Suppose I have an XML document stored as an Anti-XML Elem
:
val root : Elem =
<foo attr="val">
<bar/>
</foo>
. I want to append <baz>blahblahblah</baz>
to the root element as a child, giving
val modified_root : Elem =
<foo attr="val">
<bar/>
<baz>blahblahblah</baz>
</foo>
For comparison, in Python you can just root.append(foo)
.
I know I can append (as a sibling) to a Group[Node]
using :+
, but that's not what I want:
<foo attr="val">
<bar/>
</foo>
<baz>blahblahblah</baz>
How do I append it as the last child of <foo>
? Looking at the documentation I see no obvious way.

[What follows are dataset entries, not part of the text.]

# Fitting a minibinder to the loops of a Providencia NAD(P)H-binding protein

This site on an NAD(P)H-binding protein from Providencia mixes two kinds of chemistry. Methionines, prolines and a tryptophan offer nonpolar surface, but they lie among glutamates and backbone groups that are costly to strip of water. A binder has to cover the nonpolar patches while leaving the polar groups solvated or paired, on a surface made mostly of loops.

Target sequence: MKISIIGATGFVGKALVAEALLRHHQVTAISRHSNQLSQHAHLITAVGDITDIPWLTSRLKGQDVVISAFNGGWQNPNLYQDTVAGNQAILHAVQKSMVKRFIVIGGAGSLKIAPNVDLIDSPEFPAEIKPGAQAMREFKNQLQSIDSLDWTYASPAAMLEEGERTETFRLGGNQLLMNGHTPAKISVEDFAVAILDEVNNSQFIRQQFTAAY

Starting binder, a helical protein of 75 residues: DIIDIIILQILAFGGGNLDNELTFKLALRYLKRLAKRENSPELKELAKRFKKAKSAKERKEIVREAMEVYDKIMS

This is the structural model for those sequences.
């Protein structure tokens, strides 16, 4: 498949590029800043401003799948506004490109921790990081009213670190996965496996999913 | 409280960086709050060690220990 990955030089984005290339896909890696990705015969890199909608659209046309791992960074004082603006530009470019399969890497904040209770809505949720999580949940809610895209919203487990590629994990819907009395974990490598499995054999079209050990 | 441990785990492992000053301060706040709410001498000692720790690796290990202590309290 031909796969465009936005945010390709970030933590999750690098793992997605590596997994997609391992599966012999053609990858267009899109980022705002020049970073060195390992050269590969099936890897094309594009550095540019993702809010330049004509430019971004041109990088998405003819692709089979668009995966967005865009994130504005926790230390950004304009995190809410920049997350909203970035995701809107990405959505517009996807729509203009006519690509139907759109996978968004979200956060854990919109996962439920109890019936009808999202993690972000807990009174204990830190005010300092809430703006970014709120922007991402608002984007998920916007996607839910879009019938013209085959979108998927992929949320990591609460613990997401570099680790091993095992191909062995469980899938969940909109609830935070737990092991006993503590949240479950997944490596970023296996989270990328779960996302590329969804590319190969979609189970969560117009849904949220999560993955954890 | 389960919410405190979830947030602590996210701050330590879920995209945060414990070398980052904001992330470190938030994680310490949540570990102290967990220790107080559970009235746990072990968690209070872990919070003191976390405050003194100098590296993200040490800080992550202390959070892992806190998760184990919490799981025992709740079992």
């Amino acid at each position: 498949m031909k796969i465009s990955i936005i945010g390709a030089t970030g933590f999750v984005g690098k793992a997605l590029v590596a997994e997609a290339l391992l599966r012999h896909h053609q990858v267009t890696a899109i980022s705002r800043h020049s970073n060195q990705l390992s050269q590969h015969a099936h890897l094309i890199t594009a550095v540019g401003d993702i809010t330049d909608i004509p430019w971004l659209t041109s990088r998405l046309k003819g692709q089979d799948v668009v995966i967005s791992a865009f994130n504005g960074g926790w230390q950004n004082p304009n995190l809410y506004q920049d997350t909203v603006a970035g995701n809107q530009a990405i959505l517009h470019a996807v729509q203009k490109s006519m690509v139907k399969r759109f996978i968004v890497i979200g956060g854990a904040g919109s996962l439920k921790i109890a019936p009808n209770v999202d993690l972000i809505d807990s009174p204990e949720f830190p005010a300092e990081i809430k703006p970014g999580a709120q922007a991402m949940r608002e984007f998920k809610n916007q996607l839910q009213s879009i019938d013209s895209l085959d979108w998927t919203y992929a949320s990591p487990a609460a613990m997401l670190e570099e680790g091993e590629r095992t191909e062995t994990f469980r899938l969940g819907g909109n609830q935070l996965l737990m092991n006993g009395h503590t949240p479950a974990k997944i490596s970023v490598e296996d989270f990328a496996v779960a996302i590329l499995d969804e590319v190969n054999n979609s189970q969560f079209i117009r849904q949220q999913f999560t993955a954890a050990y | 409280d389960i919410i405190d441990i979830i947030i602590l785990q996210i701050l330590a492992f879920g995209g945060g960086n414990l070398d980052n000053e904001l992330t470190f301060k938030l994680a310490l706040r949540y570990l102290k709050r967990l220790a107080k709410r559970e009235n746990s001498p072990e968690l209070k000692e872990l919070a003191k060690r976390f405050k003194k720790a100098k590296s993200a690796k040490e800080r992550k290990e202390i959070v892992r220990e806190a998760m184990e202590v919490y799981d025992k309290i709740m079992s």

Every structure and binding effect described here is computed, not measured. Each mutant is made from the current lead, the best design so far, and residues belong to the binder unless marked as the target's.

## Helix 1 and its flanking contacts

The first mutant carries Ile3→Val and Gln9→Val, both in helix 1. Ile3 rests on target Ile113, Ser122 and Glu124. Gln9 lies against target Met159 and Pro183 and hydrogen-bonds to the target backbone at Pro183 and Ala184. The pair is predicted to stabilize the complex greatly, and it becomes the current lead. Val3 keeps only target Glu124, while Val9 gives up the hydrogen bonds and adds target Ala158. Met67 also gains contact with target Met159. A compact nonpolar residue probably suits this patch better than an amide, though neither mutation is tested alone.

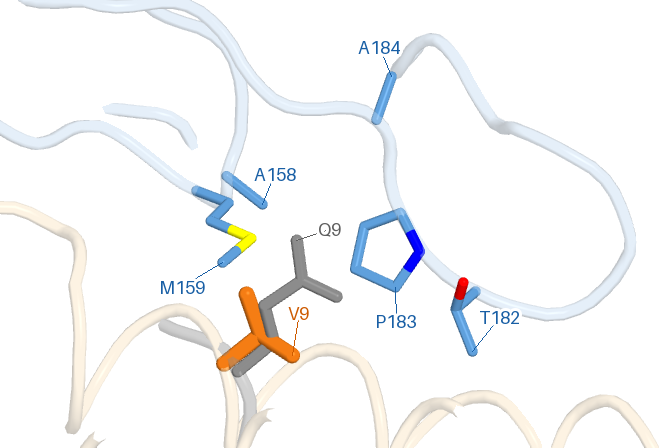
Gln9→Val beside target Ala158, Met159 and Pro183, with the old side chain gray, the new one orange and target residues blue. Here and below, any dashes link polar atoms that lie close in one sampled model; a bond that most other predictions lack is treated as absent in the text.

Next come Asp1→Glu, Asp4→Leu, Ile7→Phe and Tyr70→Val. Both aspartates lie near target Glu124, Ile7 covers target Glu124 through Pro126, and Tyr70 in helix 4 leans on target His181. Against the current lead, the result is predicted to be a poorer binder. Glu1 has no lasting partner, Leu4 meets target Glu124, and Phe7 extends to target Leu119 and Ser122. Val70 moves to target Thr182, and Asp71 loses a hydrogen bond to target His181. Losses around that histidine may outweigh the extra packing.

Similar to Scala XML Building: Adding children to existing Nodes, except this question is for Anti-XML rather than scala.xml
.
Elem
is a case class, so you can use copy
:
import com.codecommit.antixml._
val root: Elem = <foo attr="val"><bar/></foo>.convert
val child: Elem = <baz>blahblahblah</baz>.convert
val modified: Elem = root.copy(children = root.children :+ child)
The copy
method is automatically generated for case classes, and it takes named arguments that allow you to change any individual fields of the original instance.
Although not yet relevant, but there is an addChild/ren
method on Elem
in master
in the Anti-XML repo.
Its implementation currently contains a bug, but there is an outstanding pull request to fix it.
So you should probably use that in a future release.
(Would've made this a comment, but I'm not yet allowed to do so.)